Des riffs énergiques ?... Soyez tranquillisés, ceux d’Hey You vous feront vibrer, tout comme ceux de Killer On The Loose, de Chinatown et de Genocide.
Des mélodies ?... Alors profitez du magnifique We Will Be Strong, du final fabuleux d’Hey You, du charmeur Having A Good Time et des couplets de Genocide.
Des sonorités irlandaises ?...Soyez rassurés, vous serez victimes des ensorcelants thèmes en arpèges de Sweet Heart, de Didn’t I et de We Will Be Strong.

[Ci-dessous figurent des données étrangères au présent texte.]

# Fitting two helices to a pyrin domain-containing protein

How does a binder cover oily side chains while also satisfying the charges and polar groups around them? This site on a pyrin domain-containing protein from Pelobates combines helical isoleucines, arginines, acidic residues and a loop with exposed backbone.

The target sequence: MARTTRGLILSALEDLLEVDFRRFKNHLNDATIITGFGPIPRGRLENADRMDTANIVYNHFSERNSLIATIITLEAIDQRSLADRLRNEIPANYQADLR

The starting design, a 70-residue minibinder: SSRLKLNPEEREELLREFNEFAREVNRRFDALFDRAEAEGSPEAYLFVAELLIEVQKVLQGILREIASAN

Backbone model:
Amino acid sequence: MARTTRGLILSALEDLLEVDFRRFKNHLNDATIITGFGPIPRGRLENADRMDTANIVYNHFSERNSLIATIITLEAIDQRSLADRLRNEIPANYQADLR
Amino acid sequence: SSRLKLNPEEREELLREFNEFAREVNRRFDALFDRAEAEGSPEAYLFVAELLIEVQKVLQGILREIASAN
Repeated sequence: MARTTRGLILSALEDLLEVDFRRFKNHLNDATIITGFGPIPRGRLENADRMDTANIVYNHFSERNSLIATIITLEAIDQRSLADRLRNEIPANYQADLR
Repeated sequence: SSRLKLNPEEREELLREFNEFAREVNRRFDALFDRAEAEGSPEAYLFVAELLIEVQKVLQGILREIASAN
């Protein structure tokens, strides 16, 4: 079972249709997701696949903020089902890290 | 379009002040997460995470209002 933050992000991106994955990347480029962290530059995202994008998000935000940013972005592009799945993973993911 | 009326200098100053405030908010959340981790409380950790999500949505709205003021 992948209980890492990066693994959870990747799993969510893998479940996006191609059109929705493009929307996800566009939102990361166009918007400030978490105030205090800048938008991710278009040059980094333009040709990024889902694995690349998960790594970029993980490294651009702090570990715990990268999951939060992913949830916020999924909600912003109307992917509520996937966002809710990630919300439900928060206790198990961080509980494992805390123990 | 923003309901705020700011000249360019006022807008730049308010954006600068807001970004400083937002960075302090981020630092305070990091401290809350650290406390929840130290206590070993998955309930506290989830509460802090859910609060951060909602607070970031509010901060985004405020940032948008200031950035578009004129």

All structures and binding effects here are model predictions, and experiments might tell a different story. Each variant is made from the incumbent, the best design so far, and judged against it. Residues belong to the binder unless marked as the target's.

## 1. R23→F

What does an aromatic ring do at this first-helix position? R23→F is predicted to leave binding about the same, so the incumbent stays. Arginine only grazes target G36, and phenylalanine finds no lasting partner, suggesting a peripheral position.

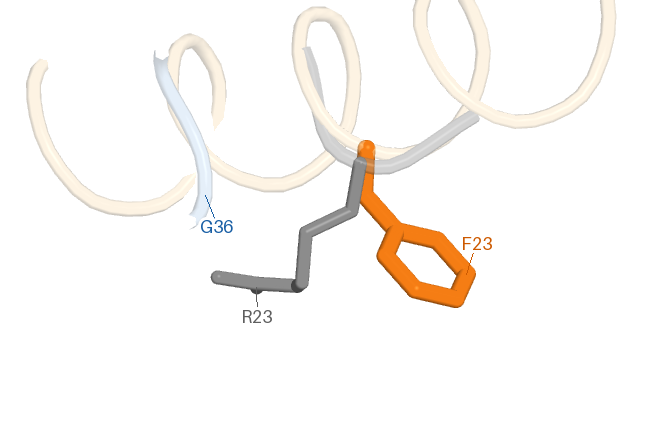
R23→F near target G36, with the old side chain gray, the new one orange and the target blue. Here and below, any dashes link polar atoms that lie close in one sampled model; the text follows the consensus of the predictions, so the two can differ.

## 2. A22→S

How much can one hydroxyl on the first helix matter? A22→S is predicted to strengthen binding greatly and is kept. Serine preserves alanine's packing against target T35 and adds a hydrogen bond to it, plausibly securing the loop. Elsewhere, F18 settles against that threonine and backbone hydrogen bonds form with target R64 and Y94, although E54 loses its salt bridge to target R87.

Du Blues ?... Alors Sugar Blues ne pourra que vous ravir.
De la batterie qui sait ne pas être mièvre ?...Parfait, soyez prêts à encaisser en plein thorax les beats de Chinatown, Sugar Blues, Sweet Heart et d’Hey You.
Des chœurs entraînants ?...Hé bien vous entonnerez immédiatement ceux de Sweet Heart, d’Hey You et de We Will Be Strong.
De la basse ronflante ?... Alors écoutez-là vrombir sur Sugar Blues, Having A Good Time, Killer On The Loose et Hey You.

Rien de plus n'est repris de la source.